= Beginning of Section =

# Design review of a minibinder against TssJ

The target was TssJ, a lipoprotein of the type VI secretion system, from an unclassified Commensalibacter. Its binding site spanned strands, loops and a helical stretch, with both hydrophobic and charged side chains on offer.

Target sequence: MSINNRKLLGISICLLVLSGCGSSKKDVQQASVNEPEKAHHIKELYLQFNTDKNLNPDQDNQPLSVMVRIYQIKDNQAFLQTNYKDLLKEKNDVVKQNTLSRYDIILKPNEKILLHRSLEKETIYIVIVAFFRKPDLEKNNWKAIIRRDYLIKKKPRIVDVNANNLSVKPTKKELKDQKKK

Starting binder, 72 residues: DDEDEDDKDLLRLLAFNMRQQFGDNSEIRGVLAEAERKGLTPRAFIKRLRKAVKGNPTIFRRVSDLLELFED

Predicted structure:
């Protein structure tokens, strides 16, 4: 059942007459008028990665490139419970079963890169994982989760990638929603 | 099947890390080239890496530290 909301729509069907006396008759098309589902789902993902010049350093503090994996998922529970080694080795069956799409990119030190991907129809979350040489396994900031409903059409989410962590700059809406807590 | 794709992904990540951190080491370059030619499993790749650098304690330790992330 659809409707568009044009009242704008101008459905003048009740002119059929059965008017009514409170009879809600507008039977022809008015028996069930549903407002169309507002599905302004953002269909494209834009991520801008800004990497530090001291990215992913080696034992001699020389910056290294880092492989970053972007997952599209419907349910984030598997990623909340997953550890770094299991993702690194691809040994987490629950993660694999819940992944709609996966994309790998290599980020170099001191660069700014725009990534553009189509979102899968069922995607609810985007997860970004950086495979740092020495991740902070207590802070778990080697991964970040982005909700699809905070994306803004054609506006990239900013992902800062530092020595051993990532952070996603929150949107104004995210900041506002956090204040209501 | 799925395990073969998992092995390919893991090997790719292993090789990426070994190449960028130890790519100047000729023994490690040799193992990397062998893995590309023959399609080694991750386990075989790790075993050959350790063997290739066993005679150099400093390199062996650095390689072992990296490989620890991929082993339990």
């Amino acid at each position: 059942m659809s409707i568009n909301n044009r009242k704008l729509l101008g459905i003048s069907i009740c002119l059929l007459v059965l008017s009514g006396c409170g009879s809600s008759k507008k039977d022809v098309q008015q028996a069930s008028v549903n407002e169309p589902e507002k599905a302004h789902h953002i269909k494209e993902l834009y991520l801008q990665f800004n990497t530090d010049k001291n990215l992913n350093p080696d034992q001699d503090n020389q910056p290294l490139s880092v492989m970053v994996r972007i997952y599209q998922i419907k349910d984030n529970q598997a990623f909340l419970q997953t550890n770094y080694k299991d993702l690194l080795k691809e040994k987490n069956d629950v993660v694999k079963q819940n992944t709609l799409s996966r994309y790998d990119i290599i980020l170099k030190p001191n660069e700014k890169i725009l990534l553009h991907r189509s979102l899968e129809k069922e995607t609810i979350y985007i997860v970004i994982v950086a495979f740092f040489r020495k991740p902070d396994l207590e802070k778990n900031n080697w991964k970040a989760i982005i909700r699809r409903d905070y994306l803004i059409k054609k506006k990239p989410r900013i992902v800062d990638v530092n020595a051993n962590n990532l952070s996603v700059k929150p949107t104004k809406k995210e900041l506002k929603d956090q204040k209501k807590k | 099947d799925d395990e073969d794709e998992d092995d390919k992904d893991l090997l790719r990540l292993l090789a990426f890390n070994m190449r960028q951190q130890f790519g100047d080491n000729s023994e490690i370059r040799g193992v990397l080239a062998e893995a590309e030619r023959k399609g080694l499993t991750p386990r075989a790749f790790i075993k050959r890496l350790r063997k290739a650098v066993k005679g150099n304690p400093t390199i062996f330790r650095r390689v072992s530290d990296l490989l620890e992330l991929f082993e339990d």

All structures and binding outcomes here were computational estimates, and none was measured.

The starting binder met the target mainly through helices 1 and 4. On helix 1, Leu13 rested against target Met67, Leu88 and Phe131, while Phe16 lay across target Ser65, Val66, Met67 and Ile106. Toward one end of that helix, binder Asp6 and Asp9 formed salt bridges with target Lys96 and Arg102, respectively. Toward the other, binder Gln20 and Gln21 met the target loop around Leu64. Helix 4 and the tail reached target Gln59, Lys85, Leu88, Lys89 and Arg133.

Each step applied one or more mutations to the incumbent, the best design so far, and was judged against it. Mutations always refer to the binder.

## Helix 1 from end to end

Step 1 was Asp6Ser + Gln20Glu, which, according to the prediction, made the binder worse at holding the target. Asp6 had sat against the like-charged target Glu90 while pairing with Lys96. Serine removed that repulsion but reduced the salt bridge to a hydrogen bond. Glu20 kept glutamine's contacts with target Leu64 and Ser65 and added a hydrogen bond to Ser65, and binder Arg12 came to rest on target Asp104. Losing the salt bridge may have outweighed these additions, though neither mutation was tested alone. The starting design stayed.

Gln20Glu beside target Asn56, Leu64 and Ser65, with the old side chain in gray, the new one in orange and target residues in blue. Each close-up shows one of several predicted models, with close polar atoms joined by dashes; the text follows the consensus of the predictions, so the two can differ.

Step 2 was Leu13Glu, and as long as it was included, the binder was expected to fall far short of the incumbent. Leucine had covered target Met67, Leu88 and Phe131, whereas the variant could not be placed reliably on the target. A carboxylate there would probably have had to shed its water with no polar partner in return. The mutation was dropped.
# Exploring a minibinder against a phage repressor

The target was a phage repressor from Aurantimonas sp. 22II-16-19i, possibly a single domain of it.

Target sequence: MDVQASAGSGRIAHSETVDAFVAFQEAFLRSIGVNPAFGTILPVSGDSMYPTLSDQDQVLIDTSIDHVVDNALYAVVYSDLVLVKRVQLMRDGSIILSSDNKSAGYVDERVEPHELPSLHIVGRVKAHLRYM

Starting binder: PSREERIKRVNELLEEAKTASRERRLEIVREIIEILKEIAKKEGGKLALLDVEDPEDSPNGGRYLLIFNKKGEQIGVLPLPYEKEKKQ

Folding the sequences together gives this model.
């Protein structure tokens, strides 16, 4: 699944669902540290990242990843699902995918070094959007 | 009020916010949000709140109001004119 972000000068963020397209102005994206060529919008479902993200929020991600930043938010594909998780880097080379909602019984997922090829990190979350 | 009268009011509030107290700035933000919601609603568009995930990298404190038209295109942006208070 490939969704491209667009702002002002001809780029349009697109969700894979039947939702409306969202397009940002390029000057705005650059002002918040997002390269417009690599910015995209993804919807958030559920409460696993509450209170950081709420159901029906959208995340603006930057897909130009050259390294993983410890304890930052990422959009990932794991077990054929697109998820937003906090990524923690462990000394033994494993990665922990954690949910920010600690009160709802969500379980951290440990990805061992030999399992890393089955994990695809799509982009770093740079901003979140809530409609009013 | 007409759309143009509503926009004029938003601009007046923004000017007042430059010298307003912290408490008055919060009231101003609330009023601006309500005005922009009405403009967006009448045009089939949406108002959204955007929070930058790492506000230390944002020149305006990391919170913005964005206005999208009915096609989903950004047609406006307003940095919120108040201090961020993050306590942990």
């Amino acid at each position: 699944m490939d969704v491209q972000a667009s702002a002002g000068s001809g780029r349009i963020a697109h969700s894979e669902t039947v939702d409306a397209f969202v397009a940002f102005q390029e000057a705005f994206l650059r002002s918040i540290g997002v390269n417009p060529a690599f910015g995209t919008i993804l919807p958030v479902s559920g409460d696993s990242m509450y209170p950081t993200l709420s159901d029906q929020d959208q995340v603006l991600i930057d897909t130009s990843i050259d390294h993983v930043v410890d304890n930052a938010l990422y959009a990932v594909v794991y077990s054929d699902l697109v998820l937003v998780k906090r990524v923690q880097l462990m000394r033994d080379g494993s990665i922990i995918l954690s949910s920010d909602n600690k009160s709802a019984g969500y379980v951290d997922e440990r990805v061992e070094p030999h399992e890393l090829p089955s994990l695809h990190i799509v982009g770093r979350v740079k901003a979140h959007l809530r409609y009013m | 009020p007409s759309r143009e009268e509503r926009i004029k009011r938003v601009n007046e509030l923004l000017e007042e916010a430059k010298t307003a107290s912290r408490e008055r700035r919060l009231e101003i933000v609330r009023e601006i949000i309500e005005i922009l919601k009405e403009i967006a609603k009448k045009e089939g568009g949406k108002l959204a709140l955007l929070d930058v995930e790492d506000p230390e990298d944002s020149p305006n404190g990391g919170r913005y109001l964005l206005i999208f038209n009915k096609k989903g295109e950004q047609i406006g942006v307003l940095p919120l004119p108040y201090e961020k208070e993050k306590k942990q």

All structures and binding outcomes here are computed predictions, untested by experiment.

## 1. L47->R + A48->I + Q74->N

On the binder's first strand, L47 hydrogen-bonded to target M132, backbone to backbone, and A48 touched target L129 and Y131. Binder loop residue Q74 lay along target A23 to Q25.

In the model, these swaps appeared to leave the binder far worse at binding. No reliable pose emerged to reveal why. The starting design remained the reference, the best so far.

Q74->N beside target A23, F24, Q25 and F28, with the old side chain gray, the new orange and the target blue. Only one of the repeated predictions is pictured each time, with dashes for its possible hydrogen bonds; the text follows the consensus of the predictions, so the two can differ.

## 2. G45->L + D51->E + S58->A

= End of Section =

• Task requirements:
The reply should hold only how many lines in the material include the word "beside".

• Exercise output:
2